Ride-hailing motorcycle company Angkas, different motorcycle organizations, and other stakeholders have joined forces in taking legal steps to stop the implementation of the sub-400cc motorcycle ban on Osmeña Highway, which has triggered confusion among motorists.
The sub-400cc motorcycle ban, which Angkas regulatory and public affairs head George Royeca calls “anti-commuter,” covers the northbound stretch of Osmeña Highway from Sales Bridge (exiting from East Service Road) to the Magallanes Interchange. It took effect on July 22, 2019.

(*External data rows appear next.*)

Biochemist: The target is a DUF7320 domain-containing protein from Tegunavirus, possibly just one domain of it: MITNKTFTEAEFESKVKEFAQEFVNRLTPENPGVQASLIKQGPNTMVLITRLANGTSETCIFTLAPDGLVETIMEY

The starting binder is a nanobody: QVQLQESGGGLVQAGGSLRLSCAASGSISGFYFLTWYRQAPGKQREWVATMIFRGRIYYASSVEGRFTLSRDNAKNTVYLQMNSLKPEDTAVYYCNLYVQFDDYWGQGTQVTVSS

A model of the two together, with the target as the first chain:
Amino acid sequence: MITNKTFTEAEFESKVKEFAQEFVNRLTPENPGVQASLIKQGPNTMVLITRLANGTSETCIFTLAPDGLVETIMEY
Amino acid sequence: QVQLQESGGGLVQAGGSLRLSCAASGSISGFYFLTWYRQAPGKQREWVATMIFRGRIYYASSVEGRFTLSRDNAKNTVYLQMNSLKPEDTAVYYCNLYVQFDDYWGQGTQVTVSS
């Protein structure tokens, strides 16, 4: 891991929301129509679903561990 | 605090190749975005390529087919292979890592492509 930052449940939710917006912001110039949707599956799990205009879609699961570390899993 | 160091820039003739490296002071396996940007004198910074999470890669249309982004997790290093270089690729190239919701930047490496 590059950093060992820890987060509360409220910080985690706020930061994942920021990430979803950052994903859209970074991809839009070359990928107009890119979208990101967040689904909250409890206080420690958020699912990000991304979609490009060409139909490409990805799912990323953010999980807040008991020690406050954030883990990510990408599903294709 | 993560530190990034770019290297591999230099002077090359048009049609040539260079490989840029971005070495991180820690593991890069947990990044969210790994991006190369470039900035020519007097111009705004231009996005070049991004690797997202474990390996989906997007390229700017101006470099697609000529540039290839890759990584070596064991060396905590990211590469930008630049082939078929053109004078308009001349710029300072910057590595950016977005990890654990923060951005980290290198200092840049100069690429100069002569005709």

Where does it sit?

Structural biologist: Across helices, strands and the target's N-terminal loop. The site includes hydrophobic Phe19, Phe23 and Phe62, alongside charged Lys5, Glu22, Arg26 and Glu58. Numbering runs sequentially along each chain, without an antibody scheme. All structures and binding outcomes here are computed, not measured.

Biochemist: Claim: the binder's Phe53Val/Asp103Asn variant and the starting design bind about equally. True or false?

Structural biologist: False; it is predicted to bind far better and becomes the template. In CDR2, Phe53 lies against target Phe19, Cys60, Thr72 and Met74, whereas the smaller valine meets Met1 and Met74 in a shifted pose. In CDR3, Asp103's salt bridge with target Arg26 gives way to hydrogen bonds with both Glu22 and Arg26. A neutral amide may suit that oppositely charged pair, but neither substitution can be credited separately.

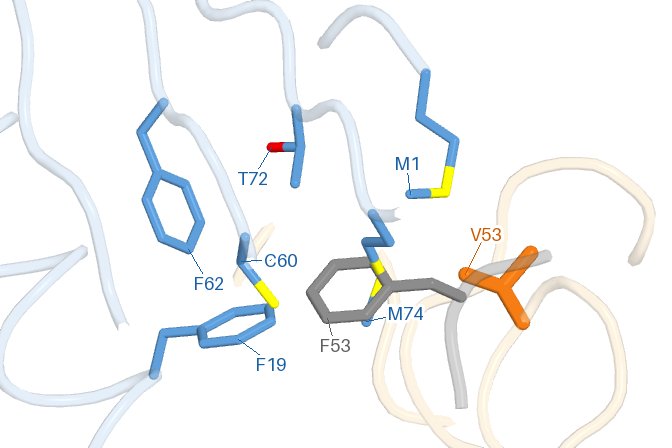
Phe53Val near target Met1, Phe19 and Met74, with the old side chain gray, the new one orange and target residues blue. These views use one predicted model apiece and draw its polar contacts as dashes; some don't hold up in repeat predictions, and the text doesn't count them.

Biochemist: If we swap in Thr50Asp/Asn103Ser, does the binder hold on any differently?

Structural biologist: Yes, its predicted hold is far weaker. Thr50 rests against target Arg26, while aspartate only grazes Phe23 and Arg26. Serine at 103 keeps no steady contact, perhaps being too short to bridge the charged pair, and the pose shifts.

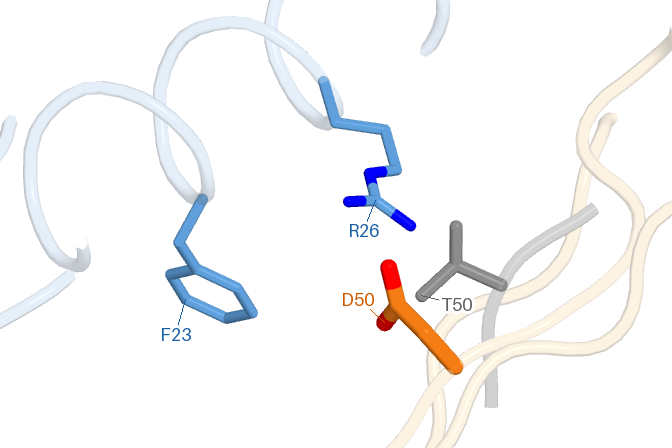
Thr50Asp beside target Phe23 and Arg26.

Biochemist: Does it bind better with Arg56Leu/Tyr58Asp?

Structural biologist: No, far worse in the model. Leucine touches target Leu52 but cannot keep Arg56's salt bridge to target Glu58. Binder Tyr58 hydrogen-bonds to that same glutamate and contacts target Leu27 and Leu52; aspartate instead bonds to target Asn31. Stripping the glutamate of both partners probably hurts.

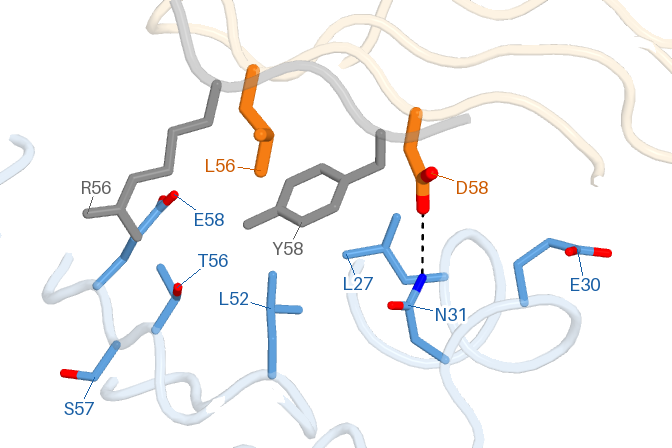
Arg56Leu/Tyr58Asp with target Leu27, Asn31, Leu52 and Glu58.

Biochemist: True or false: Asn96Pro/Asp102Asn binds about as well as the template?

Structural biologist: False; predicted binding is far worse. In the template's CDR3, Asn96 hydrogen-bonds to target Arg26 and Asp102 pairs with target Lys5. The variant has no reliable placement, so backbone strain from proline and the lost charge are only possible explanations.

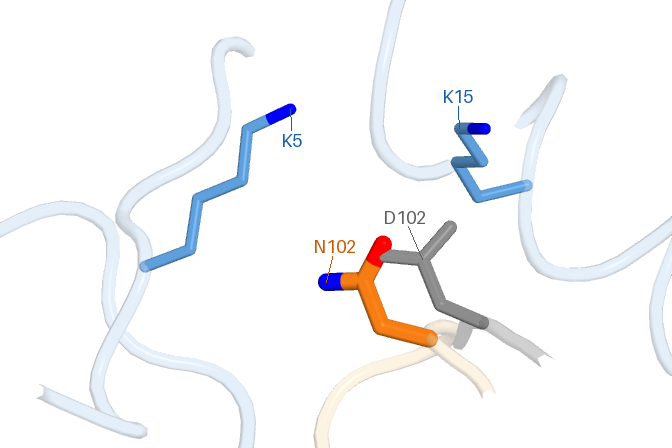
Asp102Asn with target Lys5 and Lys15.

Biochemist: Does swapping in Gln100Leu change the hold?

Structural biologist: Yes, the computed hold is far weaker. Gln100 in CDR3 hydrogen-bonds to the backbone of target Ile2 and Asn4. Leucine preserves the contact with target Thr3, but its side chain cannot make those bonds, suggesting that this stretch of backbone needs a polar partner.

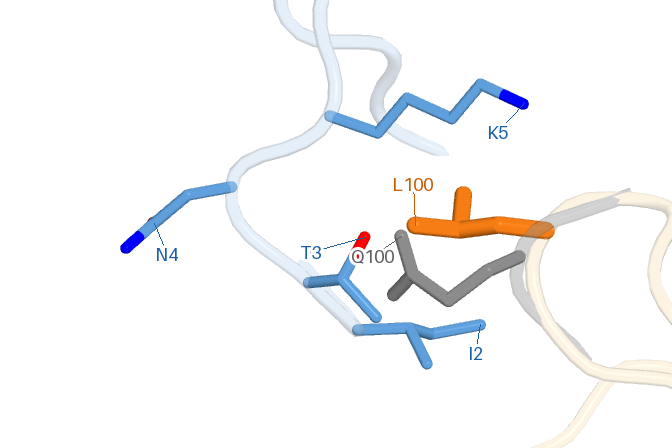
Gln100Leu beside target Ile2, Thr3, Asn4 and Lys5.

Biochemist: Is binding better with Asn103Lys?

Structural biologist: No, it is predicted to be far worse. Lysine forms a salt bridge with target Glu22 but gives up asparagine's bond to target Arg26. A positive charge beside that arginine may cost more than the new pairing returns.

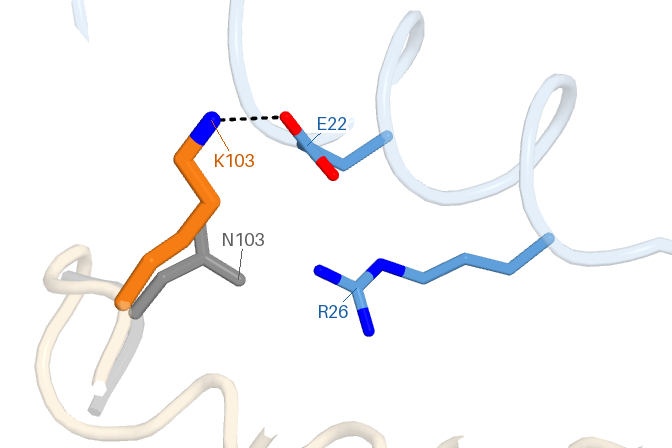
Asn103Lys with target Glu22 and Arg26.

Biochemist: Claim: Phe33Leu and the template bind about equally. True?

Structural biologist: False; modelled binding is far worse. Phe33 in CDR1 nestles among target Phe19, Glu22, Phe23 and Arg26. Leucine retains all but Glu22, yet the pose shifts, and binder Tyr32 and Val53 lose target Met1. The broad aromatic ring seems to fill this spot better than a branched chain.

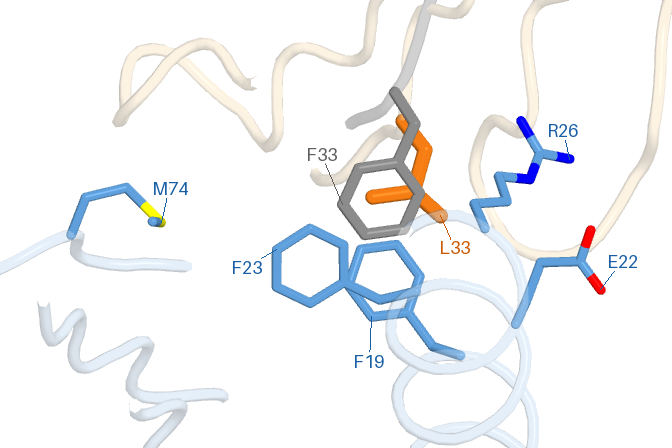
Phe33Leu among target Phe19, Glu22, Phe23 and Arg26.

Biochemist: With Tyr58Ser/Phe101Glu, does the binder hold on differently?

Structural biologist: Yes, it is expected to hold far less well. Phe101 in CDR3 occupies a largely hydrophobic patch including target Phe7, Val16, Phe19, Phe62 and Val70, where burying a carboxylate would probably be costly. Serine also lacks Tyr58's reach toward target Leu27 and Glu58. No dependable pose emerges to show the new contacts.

Although there were no apprehensions made by some Skyway Operations & Management Corporation (SOMCO) patrolmen stationed at the mouth of the small connector road under Sales Bridge, the ban is causing heavy traffic in the area. Out of confusion, motorcycle riders found themselves stopping at the busy intersection to ask tollway authorities why they are not allowed to use Osmeña Highway.
During the first day of implementation, traffic enforcers of the Metropolitan Manila Development Authority (MMDA) were seen assisting the Skyway patrolmen in diverting small-bike riders Pasong Tamo Extension, the alternative route for sub-400cc motorcycles as indicated in the billboards.
MMDA operations manager Bong Nebrija was quick to deny that his agency has anything to do with the ban, adding that MMDA traffic constables are not empowered to apprehend violators of the controversial policy. It turns out the MMDA has jurisdiction over Sales Bridge, where at least five placards bearing the advisory for the sub-400cc motorcycle ban were placed prior to the policy’s implementation.
At nighttime after rush hour, yours truly passes through Sales Bridge proceeding to East Service Road. Upon the implementation of the ban, we found that only MMDA traffic enforcers are left alone at the entry point of the small road connector at that time of day. Also, the blue boys were just watching small motorcycles entering the Osmeña Highway.
In a press conference held today, July 24, Angkas cited the existing Department Order (DO) No. 2007-38, which was issued by the Department of Transportation and Communications (DOTC) 19 years ago, in refuting the legality of the controversial policy. DO 2007-38 provides the rules and regulations governing the use of Limited Access Facilities (Expressways) by Motorcycles. Fomer Land Transportation Franchising and Regulatory Board (LTFRB) board member Ariel Inton, now an advocate of commuter safety, showed up at the media conference to support the riders' cause.
“The DOTC (now the Department of Transportation) orders that only motorcycles with an engine displacement of at least 400 cubic centimeters (cc) shall be allowed to operate within the limited access facilities and subject to certain conditions (i.e., compliance with RA 4136 or the Land Transportation and Traffic Code of the Philippines, particularly on roadworthiness, safety standards, and licensing requirements),” the group said.
However, the group pointed out that expressways identified by DO 2007-38 as ‘Limited Access Facilities’ includes the following:
- South Luzon Expressway (SLEX)
- North Luzon Expressway (NLEX)
- South Metro Manila Skyway
- Southern Tagalog Arterial Road (STAR) Tollway
- Subic-Clark-Tarlac-Expressway (SCTEX)
“The exclusive enumeration provided by the law shows that Osmeña Highway is not a Limited Access Facility,” the motorcycle groups emphasized.
According to the riders, Osmeña Highway starts from Quirino Avenue in Paco, Manila, and goes straight to Alabang, Muntinlupa. This major thoroughfare also covers the Buendia Flyover in Makati City.
“The part of Osmeña Highway which passes through Manila, Makati, Pasay, and Taguig is toll-free. Osmeña Highway only becomes a toll road past the Sales Interchange, which is then part of SLEX,” the motorcycle groups argued. “The area where the ban is being imposed was formerly a part of SLEX. This road section stretches from Sales Bridge in Pasay City to Quirino Avenue in Manila.”
With these, the motorcycle groups argued that the ban on sub-400cc bikes on Osmeña Highway is contrary to the provisions of DO 2007-38, and that the TRB has no power to impose its authority on this busy road stretch.
Royeca pointed directly to the SOMCO as being responsible for the drafting of the policy, adding that the company had only instructed the TRB to implement it. “Why is it that only Skyway O&M Corporation is giving the order?” he asked. “Can a private organization now dictate the use of public roads and facilities?”